◆ **WHAT YOU SHOULD DO**: Please copy, exactly as they appear below, the lines from the one containing "Tutor: Neither; predicted" through the one containing "Alanine 101 to serine, with".

◆ **DATA PROVIDED**:

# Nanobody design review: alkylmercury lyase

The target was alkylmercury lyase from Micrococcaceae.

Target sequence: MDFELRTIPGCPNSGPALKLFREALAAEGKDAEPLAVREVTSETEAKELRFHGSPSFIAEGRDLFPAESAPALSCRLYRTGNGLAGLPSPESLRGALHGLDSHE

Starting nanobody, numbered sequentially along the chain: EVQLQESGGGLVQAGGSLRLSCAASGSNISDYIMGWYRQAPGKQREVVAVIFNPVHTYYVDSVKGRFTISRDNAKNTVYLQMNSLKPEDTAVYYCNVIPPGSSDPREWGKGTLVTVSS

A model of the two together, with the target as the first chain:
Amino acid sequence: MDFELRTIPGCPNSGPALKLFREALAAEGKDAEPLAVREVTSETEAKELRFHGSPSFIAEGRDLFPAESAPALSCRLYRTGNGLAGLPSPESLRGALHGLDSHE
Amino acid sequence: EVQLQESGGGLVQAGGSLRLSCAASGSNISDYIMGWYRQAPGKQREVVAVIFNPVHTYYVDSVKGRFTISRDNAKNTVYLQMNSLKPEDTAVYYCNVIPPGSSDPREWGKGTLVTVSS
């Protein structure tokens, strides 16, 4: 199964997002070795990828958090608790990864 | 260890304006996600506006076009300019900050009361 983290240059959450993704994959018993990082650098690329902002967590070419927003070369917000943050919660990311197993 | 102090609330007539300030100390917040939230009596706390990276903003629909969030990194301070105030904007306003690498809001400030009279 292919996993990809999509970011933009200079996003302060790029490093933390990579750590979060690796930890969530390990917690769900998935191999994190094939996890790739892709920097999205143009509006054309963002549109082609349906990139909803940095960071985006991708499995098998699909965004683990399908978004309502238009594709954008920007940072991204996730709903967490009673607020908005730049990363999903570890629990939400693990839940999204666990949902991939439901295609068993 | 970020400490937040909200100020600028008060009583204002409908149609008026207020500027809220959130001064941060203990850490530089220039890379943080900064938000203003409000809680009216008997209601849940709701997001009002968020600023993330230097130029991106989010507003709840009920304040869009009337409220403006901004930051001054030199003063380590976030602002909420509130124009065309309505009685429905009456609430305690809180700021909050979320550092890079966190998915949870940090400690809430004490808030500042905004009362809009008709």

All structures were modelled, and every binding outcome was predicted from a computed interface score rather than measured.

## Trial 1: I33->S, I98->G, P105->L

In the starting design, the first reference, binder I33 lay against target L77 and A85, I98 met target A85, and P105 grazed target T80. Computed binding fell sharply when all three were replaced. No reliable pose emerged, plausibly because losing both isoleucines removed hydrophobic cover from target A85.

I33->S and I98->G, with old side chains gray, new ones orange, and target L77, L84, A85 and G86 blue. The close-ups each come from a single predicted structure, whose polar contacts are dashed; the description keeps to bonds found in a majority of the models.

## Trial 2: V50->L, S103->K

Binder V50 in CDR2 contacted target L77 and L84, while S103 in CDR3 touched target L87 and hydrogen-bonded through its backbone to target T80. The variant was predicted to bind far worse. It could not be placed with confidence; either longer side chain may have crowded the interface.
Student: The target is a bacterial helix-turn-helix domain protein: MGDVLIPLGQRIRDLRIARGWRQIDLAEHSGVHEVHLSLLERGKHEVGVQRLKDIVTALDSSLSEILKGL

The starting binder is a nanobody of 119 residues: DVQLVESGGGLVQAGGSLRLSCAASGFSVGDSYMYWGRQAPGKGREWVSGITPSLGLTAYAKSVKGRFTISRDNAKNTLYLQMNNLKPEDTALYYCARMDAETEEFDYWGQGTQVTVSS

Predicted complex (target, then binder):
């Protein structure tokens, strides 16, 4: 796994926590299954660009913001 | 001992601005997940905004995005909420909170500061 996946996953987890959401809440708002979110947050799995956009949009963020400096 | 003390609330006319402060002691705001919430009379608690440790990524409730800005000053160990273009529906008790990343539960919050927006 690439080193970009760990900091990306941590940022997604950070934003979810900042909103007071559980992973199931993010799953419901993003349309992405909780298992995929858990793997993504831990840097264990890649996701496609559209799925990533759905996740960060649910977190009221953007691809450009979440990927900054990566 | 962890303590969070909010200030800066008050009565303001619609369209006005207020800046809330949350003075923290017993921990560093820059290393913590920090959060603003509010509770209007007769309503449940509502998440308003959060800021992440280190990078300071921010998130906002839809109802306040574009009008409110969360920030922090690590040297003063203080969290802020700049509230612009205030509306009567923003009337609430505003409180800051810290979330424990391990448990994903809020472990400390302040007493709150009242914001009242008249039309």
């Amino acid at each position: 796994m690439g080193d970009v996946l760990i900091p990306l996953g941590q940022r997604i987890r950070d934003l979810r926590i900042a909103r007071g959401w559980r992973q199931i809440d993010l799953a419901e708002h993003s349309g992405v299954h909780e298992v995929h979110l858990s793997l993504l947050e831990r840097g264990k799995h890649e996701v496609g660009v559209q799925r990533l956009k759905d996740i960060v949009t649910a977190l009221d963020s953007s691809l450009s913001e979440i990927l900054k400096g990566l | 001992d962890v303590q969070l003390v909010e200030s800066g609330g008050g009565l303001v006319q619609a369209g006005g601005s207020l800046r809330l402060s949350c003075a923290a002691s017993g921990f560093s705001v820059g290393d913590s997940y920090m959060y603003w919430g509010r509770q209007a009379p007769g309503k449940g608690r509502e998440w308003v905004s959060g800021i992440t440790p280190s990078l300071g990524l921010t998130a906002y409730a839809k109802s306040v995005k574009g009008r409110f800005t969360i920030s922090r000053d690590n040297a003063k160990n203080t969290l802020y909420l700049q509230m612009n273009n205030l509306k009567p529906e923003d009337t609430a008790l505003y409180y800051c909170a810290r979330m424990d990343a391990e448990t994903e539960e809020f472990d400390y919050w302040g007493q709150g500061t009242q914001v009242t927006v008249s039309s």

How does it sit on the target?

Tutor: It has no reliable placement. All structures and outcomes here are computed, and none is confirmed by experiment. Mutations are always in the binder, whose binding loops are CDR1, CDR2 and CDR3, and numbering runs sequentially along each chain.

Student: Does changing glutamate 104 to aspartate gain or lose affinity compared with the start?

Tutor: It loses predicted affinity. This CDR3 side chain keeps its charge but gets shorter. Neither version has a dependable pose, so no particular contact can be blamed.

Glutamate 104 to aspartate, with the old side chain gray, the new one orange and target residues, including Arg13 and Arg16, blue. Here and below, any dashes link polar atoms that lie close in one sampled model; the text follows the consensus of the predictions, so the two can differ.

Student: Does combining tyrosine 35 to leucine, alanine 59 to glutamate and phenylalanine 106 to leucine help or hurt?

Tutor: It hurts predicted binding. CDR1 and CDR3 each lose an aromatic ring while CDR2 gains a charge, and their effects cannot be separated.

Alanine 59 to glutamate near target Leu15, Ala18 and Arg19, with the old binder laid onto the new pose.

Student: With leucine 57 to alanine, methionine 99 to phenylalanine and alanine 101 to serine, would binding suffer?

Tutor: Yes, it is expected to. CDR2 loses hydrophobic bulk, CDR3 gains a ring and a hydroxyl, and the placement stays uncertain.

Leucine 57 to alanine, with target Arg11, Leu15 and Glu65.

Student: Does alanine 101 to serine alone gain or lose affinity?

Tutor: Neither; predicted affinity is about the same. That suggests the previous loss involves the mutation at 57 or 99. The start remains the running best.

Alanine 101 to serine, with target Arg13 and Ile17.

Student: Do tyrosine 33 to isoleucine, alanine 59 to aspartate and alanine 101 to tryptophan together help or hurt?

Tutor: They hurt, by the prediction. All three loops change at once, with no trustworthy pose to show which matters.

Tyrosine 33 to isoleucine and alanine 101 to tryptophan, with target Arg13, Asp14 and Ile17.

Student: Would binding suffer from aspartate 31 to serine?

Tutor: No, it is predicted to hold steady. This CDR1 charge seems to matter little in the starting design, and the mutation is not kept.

◆ **SOLUTION FOR THIS PROBLEM**:
Tutor: Neither; predicted affinity is about the same. That suggests the previous loss involves the mutation at 57 or 99. The start remains the running best.

Alanine 101 to serine, with target Arg13 and Ile17.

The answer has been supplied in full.